■ What to do:
The expected response is a copy of every line in the entries below that includes the word "residues".

### Extracted material ###

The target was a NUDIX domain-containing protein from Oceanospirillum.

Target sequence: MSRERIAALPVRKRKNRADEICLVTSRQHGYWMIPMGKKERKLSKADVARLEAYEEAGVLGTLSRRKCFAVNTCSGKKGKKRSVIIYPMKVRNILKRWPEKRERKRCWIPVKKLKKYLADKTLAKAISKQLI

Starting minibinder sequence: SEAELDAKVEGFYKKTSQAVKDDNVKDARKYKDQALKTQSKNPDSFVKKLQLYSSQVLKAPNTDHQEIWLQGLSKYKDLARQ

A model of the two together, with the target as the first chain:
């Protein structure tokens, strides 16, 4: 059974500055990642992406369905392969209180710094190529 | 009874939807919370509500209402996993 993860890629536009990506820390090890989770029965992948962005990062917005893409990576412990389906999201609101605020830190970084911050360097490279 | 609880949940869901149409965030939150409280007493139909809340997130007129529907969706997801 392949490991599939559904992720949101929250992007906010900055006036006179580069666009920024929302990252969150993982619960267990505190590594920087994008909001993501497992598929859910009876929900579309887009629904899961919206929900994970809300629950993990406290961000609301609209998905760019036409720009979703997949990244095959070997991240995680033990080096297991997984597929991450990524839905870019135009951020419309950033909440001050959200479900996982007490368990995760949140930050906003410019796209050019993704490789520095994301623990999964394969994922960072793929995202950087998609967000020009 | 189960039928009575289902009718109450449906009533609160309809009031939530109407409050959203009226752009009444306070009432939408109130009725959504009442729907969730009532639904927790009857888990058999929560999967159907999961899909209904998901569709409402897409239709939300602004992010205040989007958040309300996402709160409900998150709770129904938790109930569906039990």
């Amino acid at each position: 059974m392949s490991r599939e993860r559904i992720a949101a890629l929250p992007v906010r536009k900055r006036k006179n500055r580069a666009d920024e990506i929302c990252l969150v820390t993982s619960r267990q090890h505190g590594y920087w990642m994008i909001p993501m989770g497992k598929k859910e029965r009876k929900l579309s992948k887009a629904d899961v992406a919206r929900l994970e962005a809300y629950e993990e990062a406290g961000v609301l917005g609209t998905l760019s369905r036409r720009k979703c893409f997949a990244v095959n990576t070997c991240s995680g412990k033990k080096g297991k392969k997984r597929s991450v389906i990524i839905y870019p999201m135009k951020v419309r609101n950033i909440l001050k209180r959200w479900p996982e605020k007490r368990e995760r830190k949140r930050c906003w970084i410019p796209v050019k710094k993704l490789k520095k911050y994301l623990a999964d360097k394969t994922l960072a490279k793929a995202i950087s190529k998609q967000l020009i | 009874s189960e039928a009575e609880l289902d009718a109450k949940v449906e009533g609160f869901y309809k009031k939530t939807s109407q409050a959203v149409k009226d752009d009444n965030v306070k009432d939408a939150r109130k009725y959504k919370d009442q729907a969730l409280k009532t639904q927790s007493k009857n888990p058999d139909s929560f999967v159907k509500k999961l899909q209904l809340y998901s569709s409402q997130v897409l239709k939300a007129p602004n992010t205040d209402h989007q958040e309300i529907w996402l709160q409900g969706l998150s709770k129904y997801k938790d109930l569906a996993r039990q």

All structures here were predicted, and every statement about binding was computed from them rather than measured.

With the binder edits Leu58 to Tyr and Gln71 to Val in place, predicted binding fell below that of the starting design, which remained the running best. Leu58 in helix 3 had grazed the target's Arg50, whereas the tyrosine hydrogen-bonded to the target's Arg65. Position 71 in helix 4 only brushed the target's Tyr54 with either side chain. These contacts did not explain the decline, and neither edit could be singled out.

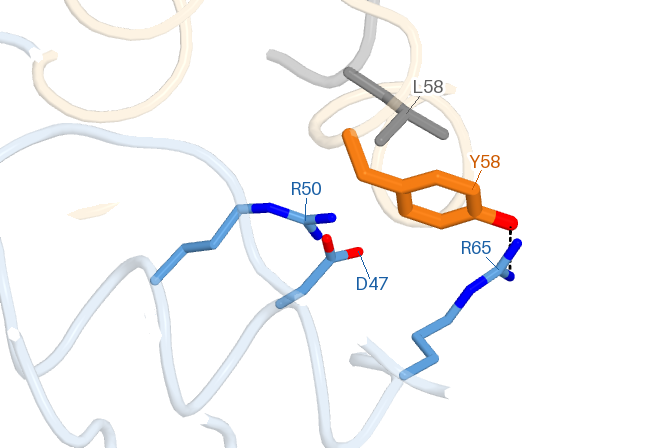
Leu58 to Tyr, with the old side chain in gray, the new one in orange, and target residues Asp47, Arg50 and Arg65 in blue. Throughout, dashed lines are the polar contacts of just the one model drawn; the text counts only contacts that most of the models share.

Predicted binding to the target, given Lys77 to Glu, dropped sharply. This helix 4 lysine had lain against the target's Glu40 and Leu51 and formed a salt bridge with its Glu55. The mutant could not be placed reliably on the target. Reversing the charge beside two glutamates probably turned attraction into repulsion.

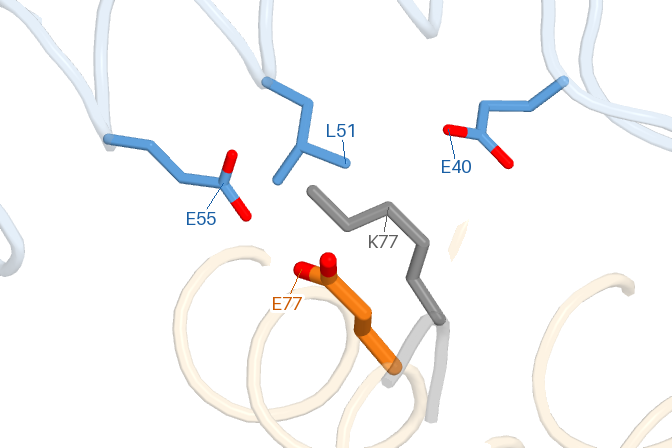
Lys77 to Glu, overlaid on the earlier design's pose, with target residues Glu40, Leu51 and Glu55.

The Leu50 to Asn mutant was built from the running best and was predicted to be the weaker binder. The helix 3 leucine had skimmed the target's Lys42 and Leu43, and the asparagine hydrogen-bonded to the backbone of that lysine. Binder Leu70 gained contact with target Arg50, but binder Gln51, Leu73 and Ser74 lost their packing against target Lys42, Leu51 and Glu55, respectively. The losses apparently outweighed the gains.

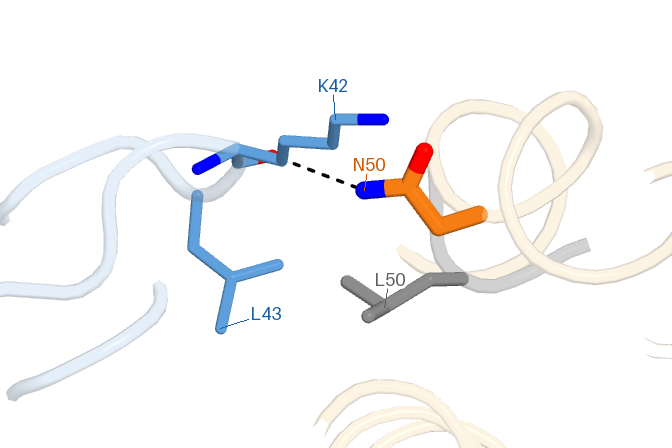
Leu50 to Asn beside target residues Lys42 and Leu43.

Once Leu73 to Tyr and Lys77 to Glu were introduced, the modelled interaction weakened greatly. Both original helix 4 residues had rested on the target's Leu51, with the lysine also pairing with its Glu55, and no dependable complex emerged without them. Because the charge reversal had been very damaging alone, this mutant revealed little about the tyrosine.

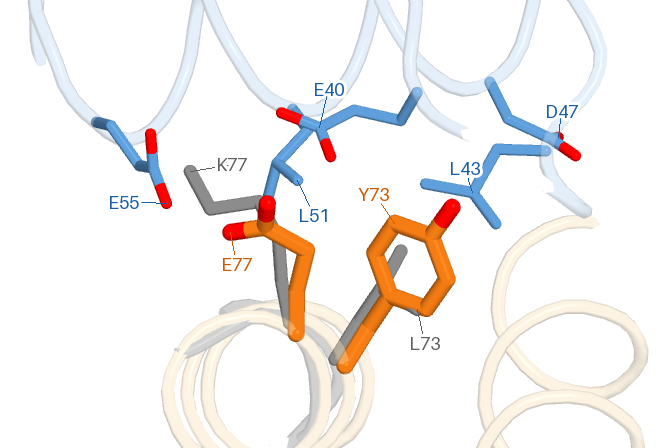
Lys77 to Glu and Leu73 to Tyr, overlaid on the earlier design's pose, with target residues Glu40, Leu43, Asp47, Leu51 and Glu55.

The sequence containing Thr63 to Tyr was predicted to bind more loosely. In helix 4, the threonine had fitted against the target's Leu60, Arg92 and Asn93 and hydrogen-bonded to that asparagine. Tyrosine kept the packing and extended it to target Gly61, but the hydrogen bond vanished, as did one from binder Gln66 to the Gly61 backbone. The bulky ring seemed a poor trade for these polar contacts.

###

■ Result:
Leu58 to Tyr, with the old side chain in gray, the new one in orange, and target residues Asp47, Arg50 and Arg65 in blue. Throughout, dashed lines are the polar contacts of just the one model drawn; the text counts only contacts that most of the models share.
Lys77 to Glu, overlaid on the earlier design's pose, with target residues Glu40, Leu51 and Glu55.
Leu50 to Asn beside target residues Lys42 and Leu43.
Once Leu73 to Tyr and Lys77 to Glu were introduced, the modelled interaction weakened greatly. Both original helix 4 residues had rested on the target's Leu51, with the lysine also pairing with its Glu55, and no dependable complex emerged without them. Because the charge reversal had been very damaging alone, this mutant revealed little about the tyrosine.
Lys77 to Glu and Leu73 to Tyr, overlaid on the earlier design's pose, with target residues Glu40, Leu43, Asp47, Leu51 and Glu55.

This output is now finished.